Records excerpted from a collection =
....................
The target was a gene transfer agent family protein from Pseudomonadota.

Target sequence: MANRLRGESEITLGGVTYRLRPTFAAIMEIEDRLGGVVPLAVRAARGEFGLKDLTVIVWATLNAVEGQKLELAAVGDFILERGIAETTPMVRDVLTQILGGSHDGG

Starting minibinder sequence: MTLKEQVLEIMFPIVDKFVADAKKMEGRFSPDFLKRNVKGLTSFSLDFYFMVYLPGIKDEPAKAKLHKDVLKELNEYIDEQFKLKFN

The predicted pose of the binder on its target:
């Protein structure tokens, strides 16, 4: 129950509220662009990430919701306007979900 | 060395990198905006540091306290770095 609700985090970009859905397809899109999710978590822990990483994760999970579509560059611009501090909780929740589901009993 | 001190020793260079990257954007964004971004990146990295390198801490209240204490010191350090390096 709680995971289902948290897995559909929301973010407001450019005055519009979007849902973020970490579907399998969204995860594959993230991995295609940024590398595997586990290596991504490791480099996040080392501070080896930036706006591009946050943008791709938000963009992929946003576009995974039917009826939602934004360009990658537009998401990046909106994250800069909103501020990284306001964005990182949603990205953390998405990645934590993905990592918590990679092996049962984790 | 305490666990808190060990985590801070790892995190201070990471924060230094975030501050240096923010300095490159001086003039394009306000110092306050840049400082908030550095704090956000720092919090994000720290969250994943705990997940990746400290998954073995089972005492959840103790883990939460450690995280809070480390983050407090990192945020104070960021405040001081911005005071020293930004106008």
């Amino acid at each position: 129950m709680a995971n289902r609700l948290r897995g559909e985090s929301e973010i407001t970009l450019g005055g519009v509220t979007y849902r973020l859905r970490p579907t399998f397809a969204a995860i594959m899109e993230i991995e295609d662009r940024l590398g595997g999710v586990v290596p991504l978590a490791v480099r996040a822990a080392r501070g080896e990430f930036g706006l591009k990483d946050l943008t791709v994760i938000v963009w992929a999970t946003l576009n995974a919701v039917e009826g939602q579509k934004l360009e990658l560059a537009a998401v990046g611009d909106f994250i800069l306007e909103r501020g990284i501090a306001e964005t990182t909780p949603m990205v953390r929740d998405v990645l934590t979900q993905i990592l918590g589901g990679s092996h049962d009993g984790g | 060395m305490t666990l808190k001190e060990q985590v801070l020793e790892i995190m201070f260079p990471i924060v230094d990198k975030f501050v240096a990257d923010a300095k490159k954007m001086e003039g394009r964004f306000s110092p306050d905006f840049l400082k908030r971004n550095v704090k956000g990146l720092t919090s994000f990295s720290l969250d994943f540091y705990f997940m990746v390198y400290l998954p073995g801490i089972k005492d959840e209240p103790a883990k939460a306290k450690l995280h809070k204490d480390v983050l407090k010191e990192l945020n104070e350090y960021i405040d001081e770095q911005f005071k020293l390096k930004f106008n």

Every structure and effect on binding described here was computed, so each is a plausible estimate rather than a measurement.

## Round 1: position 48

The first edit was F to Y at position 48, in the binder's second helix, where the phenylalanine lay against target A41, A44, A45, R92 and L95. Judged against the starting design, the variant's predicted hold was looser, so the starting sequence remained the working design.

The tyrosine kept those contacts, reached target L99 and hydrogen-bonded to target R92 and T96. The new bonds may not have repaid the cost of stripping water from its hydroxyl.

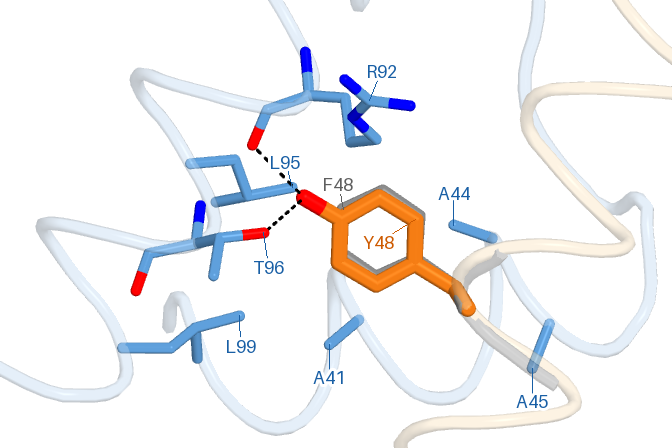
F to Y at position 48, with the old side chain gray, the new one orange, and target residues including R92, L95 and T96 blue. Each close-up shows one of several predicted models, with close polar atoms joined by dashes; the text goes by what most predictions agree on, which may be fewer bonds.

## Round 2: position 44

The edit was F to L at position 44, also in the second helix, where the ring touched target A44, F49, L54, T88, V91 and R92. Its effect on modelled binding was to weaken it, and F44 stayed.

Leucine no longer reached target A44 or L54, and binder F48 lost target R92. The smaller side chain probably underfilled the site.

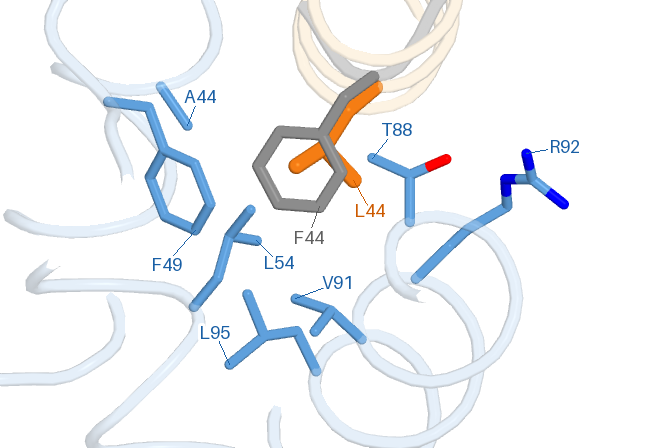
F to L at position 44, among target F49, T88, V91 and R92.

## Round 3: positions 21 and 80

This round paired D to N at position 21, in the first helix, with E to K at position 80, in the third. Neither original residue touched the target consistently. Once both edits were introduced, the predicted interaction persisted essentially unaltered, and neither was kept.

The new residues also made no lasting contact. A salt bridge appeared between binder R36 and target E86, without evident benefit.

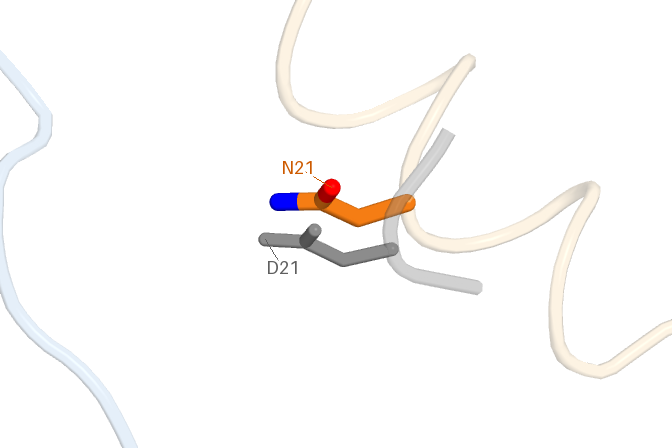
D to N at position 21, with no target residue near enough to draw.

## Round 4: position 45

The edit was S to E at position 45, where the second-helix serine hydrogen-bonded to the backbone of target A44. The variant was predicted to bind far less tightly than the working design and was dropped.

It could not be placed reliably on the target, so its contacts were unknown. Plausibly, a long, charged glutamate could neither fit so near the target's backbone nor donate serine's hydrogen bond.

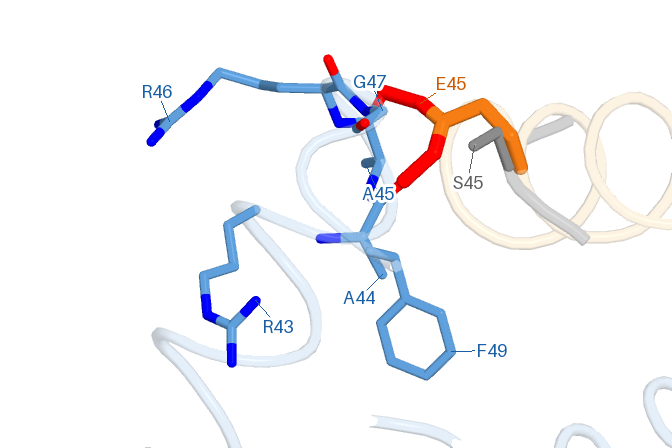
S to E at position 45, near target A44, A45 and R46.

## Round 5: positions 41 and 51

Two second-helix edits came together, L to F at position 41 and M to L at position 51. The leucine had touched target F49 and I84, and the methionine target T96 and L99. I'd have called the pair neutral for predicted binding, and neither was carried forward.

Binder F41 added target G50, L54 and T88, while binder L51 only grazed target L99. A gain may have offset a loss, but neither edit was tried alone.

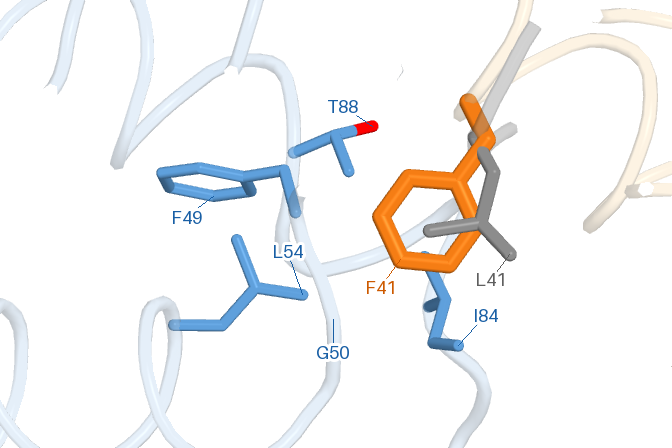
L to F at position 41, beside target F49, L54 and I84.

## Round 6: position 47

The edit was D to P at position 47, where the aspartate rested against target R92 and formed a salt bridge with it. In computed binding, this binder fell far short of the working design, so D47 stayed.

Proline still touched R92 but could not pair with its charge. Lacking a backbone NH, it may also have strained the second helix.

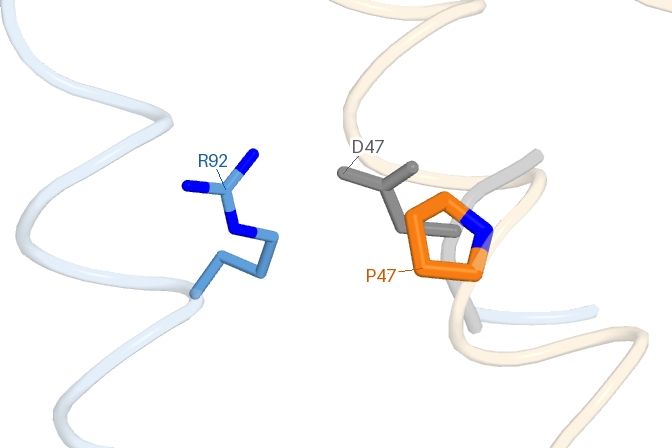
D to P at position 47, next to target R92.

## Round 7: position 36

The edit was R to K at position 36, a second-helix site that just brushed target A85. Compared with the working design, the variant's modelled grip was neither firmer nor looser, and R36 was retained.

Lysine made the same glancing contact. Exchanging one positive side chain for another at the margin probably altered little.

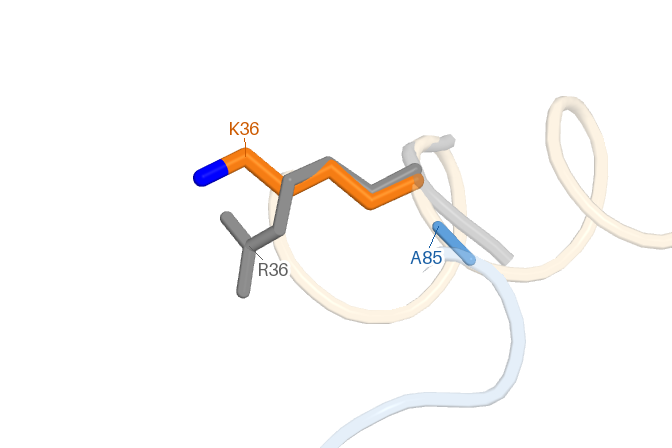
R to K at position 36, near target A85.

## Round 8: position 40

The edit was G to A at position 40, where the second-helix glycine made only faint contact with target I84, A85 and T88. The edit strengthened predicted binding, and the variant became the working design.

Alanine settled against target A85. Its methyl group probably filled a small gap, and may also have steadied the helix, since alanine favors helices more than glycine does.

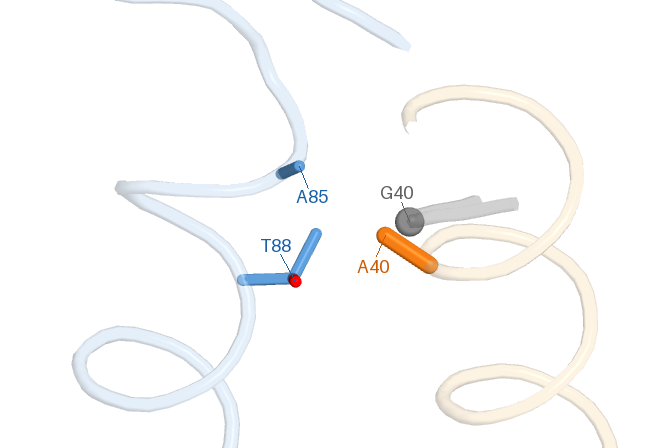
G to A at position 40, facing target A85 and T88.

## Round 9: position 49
....................
Work required = The answer must be an exact copy of the lines from the one that holds "## Round 8: position 40" through the end of the data, both included, with no pictures.

Task result =
## Round 8: position 40

The edit was G to A at position 40, where the second-helix glycine made only faint contact with target I84, A85 and T88. The edit strengthened predicted binding, and the variant became the working design.

Alanine settled against target A85. Its methyl group probably filled a small gap, and may also have steadied the helix, since alanine favors helices more than glycine does.

G to A at position 40, facing target A85 and T88.

## Round 9: position 49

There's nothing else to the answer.